The first step in this type of process is acceptance. There is no value in labelling any situation as ‘good’ or ‘bad’. Situations simply are as they are and it’s always best to deal with what is in front of you and totally put aside any notions about how you would like things to be. it could be worse – it’s still nice to go for a run every day on your own even if there is no race next week and no training session with the club. Our sport thrives in solitude too.

Whatever training plan you are currently in the middle of will have gained you some fitness. You may not be able to employ it right now but you can hang onto it. If your race goal was imminent – such as the upcoming Vienna or Rotterdam Marathons or the Maurice Mullins races – then you should enter what is called a ‘Refresh Period’ for 2-4 weeks first of all.

Refresh!

What is a refresh period? It’s a period of training where you refocus briefly on neglected parts of your physiology. A ‘General Endurance’ refresh is used to rebuild the basic aerobic foundation usually gained through running in zone 1 and to a lesser degree zone 2 or under what scientists call the Aerobic Threshold or First Ventilatory Threshold. During race specific training this system always begins to erode a bit. In the absence of a race – rebuilding this a bit again is a great idea.

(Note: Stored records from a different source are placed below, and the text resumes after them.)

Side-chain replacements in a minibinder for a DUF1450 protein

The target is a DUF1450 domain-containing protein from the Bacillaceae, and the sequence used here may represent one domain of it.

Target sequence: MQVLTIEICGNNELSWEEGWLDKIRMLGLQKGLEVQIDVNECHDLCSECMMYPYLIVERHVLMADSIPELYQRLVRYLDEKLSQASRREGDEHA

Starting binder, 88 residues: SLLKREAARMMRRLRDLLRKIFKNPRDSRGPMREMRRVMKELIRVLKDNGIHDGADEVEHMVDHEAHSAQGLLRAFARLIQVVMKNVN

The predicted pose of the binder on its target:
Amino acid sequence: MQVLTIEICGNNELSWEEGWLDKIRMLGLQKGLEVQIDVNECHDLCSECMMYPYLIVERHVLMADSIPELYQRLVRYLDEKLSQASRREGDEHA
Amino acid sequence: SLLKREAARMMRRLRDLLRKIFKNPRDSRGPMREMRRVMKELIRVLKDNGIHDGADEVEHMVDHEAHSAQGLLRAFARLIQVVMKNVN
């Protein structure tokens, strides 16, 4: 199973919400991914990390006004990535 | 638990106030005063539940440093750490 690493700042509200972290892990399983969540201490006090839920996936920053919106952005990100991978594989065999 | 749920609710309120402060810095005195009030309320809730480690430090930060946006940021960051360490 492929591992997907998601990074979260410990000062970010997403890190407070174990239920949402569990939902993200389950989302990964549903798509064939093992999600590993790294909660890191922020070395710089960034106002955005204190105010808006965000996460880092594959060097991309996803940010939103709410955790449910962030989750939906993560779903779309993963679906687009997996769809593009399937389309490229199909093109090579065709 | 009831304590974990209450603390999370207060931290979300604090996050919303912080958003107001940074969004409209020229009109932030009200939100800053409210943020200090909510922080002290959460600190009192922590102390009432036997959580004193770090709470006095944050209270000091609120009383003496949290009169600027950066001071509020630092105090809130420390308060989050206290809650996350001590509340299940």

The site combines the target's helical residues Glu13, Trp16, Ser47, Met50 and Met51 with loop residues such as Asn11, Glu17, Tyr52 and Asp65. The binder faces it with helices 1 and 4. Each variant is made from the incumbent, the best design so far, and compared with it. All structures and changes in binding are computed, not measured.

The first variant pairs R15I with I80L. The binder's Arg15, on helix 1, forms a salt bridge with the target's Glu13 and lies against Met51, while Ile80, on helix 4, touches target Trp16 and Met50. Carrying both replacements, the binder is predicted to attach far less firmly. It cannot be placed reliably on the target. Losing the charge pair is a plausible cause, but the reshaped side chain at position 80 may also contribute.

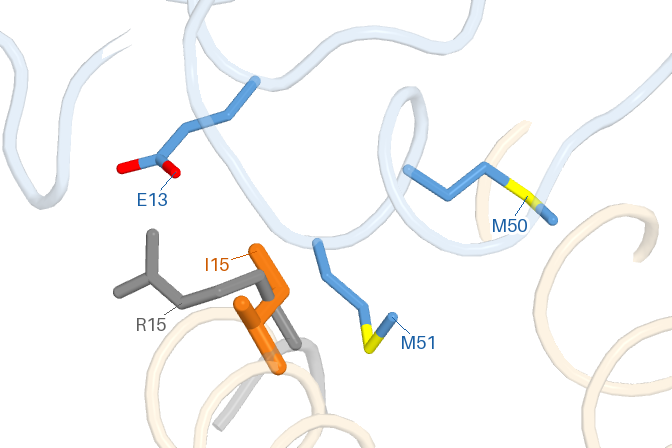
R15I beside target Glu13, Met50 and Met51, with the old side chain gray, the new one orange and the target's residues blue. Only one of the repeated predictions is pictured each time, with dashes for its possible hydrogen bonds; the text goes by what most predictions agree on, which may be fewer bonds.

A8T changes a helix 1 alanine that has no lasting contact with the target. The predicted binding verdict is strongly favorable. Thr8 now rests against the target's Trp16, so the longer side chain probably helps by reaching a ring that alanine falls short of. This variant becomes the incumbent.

You can do other types of refresh if you need it more: a General Refresh focuses on both rebuilding basic endurance but also basic strength ,technique and speed through training such as weight-lifting, easy sprints and strides and form drills.

It’s also possible you were training for an ultra but now have something else in mind. If so your anaerobic capacity has likely suffered a bit and you could decide to do a period with some more intense work to revisit that system ahead of figuring out new goals.

If your race is a bit further way – like my own goal is – I advise that for now you continue as if nothing has occurred. Keep training until you hear for certain that your race is gone. At that time you can move into a refresh period as described above.

Return to basics

Should it become clear that the disruption will last longer than 2-4 weeks then your best bet is to ‘return to base training’ and simply stay in that base training until things normalise and then prepare a new build-up. You can never really do too much base training as long as you understand where your current weaknesses are and what needs attention (modern base training doesn’t just mean lots of slow volume although it’s a start as long as you can handle the volume you pick).

Finally, if you’re worn out by your training and you don’t really care any more whether you lose some of your race fitness, then this is THE IDEAL PERIOD to take a 2-4 weeks mental break from serious running similar to what you would do after a hard race. Think about something else and follow a lose and non-demanding schedule – just enough to keep you healthy and active.

 

So hang tight folks – we can still train and keep ourselves fit so we are ready to resume ‘life as normal’ whether it be in 2 weeks or, as some epidemiologists think, more like 12 weeks or more.